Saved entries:
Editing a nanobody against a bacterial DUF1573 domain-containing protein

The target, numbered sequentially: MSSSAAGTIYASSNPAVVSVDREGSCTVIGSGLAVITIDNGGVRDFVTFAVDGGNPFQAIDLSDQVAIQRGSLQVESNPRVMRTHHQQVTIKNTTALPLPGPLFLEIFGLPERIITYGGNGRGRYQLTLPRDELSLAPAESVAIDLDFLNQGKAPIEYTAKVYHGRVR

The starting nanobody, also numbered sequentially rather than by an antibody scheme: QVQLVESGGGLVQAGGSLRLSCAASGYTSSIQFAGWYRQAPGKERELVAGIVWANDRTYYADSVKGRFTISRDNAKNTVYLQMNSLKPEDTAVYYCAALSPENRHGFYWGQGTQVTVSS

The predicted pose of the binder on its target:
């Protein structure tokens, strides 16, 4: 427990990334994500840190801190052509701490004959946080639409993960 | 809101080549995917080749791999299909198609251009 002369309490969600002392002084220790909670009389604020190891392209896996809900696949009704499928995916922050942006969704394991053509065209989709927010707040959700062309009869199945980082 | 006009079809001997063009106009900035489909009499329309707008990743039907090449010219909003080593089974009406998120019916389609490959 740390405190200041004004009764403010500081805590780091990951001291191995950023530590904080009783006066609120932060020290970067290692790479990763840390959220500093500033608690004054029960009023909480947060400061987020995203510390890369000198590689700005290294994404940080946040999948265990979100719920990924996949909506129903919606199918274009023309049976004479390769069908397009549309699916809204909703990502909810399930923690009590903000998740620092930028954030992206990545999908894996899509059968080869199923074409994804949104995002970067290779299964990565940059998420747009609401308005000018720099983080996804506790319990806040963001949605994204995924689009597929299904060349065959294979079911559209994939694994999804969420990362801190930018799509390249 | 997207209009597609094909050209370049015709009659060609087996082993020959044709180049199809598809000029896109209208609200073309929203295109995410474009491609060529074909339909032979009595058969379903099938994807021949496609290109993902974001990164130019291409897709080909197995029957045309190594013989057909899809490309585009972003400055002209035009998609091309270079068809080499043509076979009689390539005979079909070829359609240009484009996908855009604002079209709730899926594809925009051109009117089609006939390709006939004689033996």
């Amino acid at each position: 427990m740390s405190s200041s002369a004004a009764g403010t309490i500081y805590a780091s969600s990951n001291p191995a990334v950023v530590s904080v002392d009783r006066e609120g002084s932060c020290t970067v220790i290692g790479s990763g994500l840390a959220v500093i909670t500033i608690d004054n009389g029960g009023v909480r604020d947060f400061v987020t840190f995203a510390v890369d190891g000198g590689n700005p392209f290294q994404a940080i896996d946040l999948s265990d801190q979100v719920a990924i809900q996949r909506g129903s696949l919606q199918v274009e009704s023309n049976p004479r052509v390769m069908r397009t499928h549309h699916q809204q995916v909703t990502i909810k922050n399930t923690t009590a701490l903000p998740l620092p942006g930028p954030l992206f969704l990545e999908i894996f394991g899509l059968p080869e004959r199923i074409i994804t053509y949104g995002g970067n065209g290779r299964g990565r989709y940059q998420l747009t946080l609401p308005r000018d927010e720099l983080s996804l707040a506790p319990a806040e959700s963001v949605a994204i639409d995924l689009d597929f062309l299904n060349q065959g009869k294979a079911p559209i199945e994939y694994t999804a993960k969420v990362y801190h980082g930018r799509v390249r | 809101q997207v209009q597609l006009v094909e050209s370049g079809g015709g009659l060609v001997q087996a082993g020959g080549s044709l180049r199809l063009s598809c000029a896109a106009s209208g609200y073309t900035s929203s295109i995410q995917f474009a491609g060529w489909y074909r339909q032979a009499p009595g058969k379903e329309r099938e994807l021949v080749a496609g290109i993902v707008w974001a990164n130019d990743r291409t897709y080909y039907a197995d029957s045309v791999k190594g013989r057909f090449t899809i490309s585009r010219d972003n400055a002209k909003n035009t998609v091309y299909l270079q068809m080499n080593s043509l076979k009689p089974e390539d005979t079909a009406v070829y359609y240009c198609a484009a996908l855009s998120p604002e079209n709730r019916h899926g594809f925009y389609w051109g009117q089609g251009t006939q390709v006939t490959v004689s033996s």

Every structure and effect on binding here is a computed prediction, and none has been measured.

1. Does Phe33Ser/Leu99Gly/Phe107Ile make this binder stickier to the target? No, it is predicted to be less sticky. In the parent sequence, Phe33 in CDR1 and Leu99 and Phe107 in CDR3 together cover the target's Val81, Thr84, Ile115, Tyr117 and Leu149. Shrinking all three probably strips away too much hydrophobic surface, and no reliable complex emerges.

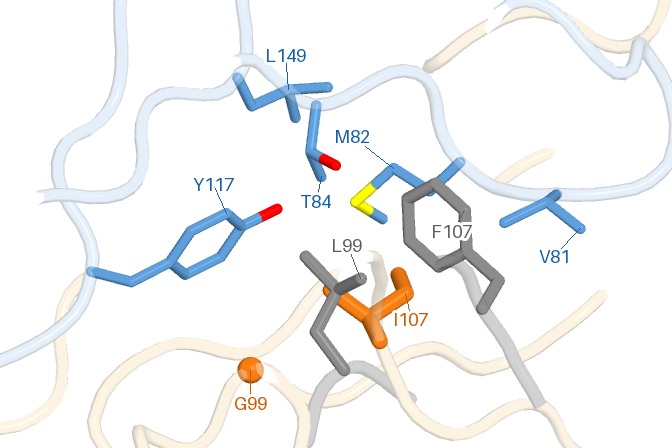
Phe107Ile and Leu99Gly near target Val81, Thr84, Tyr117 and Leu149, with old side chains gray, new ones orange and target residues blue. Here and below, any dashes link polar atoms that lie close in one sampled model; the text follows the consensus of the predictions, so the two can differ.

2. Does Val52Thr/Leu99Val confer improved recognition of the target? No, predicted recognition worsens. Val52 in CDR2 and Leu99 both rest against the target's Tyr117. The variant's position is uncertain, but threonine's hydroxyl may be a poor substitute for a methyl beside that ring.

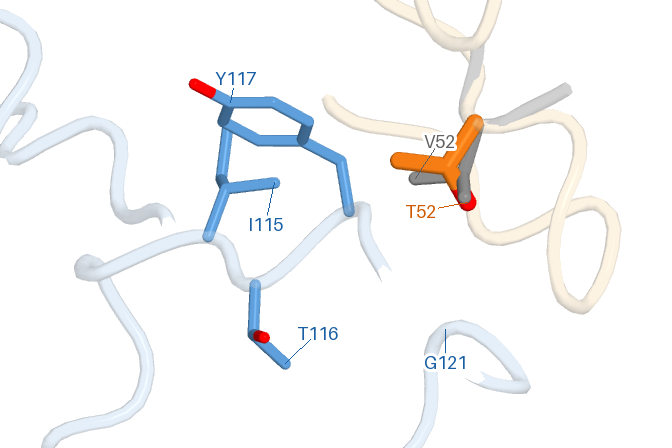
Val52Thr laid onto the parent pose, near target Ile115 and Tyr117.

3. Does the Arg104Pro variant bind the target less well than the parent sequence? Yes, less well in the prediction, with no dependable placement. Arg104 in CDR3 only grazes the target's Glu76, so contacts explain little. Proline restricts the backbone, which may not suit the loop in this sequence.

◆ **Action item**
Out of the data above, give again only the lines starting at the one holding "The target, numbered" and ending at the one holding "The predicted pose", unchanged.

◆ **Result of the exercise**
The target, numbered sequentially: MSSSAAGTIYASSNPAVVSVDREGSCTVIGSGLAVITIDNGGVRDFVTFAVDGGNPFQAIDLSDQVAIQRGSLQVESNPRVMRTHHQQVTIKNTTALPLPGPLFLEIFGLPERIITYGGNGRGRYQLTLPRDELSLAPAESVAIDLDFLNQGKAPIEYTAKVYHGRVR

The starting nanobody, also numbered sequentially rather than by an antibody scheme: QVQLVESGGGLVQAGGSLRLSCAASGYTSSIQFAGWYRQAPGKERELVAGIVWANDRTYYADSVKGRFTISRDNAKNTVYLQMNSLKPEDTAVYYCAALSPENRHGFYWGQGTQVTVSS

The predicted pose of the binder on its target:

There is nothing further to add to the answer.